Poursuivre les progrès accomplis en sécurité routière en France en s?inspirant des exemples des pays les plus sûrs.

Avec une baisse du nombre de personnes tuées sur les routes de 43% depuis 2001, la France est devenue le meilleur contributeur à l’objectif européen de réduire de moitié le nombre de morts d’ici à 2010. Le nouvel objectif fixé par le Président de la République française de diminuer, en France, le nombre de personnes tuées à moins de 3 000 morts par an d’ici à 2012, impose de trouver de nouvelles marges de progrès.

Pendant la Présidence française de l’Union européenne et à l’occasion de la Semaine française de la sécurité routière, le débat « Progresser en France en matière de sécurité routière grâce aux échanges de bonnes pratiques » est organisé par le ministère français de l’Écologie, de l’Énergie, du Développement durable et de l’Aménagement du territoire et le Conseil européen de la sécurité des transports (ETSC). Ainsi, plus de soixante-dix experts, décideurs politiques et représentants du secteur privé, se réunissent pour débattre des mesures à fort potentiel qui permettraient à la France d’atteindre l’objectif fixé pour 2012 par Nicolas SARKOZY et mis en oeuvre sous l’autorité de Jean-Louis BORLOO, ministre d’État, ministre de l’Écologie, de l’Énergie, du Développement durable et de l’Aménagement du territoire, en charge de la sécurité routière, avec Dominique BUSSEREAU, secrétaire d’État chargé des Transports.

La mise en place d’une politique nationale volontaire, visant à un meilleur respect des règles du Code de la route, a permis à la France d’obtenir les meilleurs résultats de l’Union européenne en termes de réduction du nombre de personnes tuées depuis 2001, ce qui lui a valu, en 2007, le premier prix « Road Safety PIN Award ».

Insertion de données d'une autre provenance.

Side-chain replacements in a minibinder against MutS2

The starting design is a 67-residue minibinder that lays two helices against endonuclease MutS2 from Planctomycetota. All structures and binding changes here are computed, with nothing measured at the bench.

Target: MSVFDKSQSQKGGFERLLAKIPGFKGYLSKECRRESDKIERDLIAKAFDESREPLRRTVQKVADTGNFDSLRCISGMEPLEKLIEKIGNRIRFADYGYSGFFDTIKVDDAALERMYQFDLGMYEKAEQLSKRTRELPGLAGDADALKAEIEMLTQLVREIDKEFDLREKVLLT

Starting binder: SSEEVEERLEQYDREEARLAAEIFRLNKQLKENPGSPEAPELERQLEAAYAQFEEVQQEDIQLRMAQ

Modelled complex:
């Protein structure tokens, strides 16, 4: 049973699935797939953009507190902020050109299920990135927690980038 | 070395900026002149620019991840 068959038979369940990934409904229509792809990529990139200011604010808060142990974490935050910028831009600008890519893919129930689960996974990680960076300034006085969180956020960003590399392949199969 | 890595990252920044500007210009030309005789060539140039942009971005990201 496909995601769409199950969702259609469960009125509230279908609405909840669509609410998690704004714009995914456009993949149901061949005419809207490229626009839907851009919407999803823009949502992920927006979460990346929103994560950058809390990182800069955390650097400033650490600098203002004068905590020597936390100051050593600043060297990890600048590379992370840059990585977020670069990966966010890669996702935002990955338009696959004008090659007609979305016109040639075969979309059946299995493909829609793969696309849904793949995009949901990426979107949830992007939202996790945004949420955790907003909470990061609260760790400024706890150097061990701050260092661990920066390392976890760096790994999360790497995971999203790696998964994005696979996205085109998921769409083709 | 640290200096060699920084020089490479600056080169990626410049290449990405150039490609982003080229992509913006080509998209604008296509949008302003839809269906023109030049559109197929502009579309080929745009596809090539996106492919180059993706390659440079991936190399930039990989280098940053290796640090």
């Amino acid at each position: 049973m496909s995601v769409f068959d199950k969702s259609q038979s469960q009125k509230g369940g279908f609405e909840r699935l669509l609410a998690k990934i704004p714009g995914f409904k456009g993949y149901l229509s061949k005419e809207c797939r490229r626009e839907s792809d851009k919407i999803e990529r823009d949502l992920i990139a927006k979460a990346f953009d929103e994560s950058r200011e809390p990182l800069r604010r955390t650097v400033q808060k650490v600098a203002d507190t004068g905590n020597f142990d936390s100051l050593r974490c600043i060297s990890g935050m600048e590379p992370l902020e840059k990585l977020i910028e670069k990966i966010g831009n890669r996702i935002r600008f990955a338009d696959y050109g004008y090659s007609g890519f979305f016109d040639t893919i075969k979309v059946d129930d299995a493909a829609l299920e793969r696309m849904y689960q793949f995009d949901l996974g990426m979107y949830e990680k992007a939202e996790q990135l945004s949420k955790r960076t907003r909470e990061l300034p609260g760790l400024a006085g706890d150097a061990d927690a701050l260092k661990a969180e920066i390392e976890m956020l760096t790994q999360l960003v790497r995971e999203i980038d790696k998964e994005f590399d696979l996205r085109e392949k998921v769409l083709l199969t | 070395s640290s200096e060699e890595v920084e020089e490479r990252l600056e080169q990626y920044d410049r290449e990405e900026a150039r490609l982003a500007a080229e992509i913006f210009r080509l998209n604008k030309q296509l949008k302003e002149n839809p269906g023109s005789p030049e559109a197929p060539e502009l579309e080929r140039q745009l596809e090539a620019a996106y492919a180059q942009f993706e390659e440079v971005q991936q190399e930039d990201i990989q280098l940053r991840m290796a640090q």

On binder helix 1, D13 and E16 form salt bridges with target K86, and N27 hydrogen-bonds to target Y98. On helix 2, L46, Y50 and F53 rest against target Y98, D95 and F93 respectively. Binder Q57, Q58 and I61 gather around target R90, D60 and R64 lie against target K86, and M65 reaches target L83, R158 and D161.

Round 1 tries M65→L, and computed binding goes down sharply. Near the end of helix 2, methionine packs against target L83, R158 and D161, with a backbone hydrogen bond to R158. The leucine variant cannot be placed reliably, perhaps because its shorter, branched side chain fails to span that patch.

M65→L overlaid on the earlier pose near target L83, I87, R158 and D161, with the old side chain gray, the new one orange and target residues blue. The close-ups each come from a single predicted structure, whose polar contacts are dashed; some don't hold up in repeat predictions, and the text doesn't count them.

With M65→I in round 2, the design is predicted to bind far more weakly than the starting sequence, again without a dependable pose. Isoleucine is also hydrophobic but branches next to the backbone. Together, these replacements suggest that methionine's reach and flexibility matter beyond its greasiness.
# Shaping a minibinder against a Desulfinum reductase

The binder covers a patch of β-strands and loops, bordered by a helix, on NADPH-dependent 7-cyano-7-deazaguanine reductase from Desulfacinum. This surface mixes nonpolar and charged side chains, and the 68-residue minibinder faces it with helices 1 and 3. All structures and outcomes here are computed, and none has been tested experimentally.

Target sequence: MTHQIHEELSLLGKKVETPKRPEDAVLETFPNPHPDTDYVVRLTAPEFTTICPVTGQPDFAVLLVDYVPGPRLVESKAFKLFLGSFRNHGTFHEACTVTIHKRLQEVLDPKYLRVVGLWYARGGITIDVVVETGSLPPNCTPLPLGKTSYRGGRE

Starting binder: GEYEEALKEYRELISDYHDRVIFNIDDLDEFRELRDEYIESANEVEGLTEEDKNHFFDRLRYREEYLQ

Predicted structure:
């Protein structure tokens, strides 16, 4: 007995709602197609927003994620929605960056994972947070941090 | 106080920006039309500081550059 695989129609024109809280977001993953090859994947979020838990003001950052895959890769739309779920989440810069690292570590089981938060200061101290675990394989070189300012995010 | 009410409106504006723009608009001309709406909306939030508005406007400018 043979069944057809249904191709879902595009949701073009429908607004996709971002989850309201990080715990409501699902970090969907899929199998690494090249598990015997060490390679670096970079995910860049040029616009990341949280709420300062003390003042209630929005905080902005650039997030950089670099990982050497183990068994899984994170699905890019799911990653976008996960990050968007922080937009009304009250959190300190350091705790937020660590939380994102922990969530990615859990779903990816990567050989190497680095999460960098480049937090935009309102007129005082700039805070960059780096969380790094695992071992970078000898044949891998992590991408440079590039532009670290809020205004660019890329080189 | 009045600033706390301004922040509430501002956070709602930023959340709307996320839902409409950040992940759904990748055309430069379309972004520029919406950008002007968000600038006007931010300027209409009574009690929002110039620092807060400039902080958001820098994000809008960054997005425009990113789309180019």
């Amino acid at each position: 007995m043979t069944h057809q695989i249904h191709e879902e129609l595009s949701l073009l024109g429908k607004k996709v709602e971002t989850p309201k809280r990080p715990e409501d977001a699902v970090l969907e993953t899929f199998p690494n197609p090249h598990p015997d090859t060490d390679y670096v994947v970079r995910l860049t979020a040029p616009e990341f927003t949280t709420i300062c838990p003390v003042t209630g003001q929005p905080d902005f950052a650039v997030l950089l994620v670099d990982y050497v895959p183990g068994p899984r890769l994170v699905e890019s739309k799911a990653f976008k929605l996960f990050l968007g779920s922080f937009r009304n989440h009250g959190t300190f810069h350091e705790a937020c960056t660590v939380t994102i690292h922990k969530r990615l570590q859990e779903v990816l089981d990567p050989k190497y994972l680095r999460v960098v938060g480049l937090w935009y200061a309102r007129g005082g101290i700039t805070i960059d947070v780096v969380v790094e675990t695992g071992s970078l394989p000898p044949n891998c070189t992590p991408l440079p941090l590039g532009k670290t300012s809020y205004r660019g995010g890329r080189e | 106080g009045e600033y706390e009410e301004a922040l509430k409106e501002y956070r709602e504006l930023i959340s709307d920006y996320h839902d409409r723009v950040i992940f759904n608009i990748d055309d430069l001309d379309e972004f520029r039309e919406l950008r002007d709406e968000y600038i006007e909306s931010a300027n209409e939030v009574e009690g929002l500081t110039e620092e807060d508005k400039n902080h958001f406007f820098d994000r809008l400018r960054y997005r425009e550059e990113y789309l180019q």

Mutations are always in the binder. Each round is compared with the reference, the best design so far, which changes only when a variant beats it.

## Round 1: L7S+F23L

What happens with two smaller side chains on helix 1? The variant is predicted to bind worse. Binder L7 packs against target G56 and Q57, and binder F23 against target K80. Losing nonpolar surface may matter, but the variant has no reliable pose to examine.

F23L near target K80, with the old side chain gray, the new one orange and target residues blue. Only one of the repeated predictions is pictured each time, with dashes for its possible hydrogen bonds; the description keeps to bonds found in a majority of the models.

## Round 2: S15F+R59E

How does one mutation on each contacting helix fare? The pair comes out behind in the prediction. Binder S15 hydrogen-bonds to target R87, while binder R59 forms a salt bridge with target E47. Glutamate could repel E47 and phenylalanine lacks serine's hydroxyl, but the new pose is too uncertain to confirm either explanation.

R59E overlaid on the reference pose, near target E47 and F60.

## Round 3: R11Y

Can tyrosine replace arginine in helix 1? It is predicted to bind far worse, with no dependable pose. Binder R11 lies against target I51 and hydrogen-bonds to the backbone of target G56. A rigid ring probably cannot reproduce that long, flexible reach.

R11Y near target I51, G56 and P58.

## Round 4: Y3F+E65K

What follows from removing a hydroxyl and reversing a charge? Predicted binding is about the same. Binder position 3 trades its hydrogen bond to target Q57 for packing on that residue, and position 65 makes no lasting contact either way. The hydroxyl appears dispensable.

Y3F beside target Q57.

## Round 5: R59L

La France doit cependant intensifier ses efforts si elle veut se placer dans le peloton de tête des pays les plus sûrs en matière de sécurité routière. Si elle se classe septième en termes de mortalité en 2007, derrière Malte, les Pays-Bas, la Suède, le Royaume-Uni, l’Allemagne et la Finlande, elle n’est que quatorzième sur 22 pays en ce qui concerne l’accidentalité des usagers de deux-roues motorisés. Par ailleurs, le taux d’accidents mortels causés par des conducteurs sous l’emprise de l’alcool est resté stable – autour de 29% – depuis 1996. C’est ainsi que l’alcool a remplacé la vitesse comme cause principale d’accidents mortels sur les routes françaises. La lutte contre l’usage des téléphones portables au volant -responsables d’au moins 7 % des personnes tuées- devrait également être intensifiée.

Cette matinée de réflexion permet de puiser les meilleures pratiques de chacun des pays afin de concourir à l’objectif commun de réduire de moitié le nombre de personnes tuées d’ici à 2010.